Athletes can instantly improve their performance with a little bit of strength training. Most professional athletes integrate the program into their usual workouts and achieve noticeable results. Even sports that rely on speed have athletes hitting the gym to cut a few milliseconds off their time. Packing extra muscle can also lower the risk of injuries — particularly in sports where contact is unavoidable. Add strength training to your usual sports regimen and instantly improve your performance.
Strength is an integral part of sports. Having more strength than your opponent gives you a physical advantage, particularly in team sports or head-to-head competitions. One great example is women’s tennis. In the 90s, Venus and Serena Williams dominated their competitors through sheer physical strength, proving that speed and technique were not enough to win games. The sisters faced each other in nine championship matches, including four straight runs from 2002 to 2003.
Following these superstars’ cue, women’s tennis players started working out to reduce the physical disparity. Eventually, strength training was integrated into their regimens, and new players are now fitter and stronger than the past generations. In basketball, the sheer physicality and strength of LeBron James earned him a spot at the top together with Michael Jordan. The NBA players of today are bigger and stronger, as the physical aspects of the game have become crucial in most matchups.

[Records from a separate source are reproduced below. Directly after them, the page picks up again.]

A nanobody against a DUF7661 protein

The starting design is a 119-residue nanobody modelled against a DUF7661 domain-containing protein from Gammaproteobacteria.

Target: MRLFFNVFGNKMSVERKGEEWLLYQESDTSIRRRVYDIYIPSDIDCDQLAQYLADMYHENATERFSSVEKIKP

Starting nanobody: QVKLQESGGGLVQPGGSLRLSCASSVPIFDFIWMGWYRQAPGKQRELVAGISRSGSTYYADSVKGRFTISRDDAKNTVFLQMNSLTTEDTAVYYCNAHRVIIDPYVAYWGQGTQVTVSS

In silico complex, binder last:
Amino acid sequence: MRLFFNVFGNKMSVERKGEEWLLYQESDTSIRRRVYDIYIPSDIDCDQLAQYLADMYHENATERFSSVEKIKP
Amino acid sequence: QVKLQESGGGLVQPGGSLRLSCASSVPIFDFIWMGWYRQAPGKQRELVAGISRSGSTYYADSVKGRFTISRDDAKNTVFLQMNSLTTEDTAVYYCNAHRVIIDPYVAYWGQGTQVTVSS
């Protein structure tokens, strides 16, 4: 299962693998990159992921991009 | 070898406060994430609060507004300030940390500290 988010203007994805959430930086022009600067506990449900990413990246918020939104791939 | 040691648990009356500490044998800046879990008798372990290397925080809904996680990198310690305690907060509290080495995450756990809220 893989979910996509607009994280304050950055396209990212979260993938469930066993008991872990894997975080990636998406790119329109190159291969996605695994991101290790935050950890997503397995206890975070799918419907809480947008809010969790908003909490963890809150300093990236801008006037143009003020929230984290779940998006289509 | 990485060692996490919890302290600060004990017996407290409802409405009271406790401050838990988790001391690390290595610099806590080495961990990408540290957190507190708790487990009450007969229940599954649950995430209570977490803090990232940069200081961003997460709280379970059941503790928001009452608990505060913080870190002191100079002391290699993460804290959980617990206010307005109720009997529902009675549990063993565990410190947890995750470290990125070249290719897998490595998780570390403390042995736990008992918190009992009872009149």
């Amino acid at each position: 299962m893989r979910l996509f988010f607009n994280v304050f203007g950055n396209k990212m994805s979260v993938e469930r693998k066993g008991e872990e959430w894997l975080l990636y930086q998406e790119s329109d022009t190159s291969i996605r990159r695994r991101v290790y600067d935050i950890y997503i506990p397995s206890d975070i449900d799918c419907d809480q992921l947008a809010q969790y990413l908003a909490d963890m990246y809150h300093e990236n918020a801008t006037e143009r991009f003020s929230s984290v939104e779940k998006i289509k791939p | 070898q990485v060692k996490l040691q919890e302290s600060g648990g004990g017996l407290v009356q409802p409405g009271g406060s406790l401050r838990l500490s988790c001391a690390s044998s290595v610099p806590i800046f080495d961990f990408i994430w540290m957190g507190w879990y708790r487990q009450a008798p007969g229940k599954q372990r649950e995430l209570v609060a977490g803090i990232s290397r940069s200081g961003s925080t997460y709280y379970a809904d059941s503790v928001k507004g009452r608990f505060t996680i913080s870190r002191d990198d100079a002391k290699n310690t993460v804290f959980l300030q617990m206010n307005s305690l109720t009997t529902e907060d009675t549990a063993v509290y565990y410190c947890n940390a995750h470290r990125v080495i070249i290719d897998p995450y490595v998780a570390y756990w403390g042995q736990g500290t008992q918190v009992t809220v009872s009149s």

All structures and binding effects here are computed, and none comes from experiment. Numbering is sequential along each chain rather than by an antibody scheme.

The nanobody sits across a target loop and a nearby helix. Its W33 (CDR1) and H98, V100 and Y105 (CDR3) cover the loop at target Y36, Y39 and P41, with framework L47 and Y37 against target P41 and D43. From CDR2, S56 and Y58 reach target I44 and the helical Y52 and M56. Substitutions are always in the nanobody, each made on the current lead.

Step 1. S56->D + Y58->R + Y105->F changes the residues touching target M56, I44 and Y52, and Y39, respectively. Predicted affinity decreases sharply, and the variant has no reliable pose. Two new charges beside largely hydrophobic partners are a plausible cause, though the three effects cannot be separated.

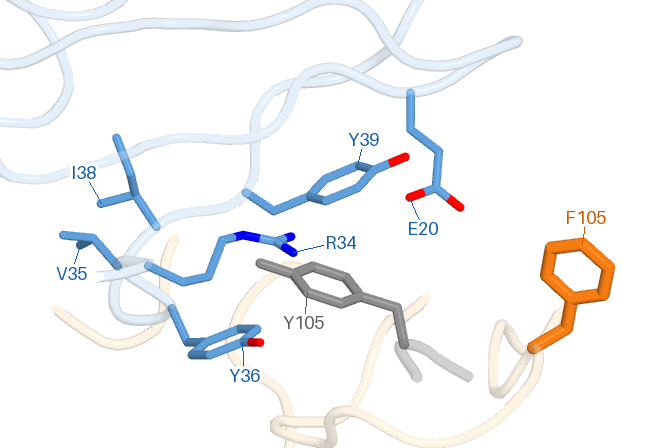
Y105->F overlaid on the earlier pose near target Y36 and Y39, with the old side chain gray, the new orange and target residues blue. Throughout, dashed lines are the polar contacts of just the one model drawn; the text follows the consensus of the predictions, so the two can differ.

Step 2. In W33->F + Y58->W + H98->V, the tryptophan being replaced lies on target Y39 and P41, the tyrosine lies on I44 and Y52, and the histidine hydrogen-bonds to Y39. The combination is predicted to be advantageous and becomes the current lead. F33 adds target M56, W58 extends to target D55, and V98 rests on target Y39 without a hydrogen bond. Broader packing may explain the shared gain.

Focus on Specific Muscle Groups
While a general increase in strength is important, different sports can require a particular focus on certain muscle groups. A quarterback will need more power in his throwing arms, while a kicker will need that power on his legs. Of course, focusing on certain muscle groups doesn’t mean forgoing all others. Imbalance can be more detrimental than helpful, especially since synergy among the muscles in your body is essential for peak performance. Opt for 10-12 reps instead of going for one repetition at maximum load. Train for both strength and explosive power by mimicking particular movements in your sport. If possible, work with a sports trainer who can make sure your workouts are both safe and efficient.
Build Your Core
A strong core is essential for peak physical performance. Your abdominal muscles act as your body’s shock absorbers and main fulcrum that coordinates your upper and lower body. Strong core muscles increase your endurance, particularly in sports that require constant running or jumping. Balance and stability are also enhanced, leading to fewer falls and potential injuries. The usual sit-ups and crunches are effective in building core strength, especially when paired with planks. Dynamic movement is great for strength, but the static plank focuses on holding tension and increasing endurance. A strong core also improves your posture and gives you prominent abdominal muscles, or what they call a six pack.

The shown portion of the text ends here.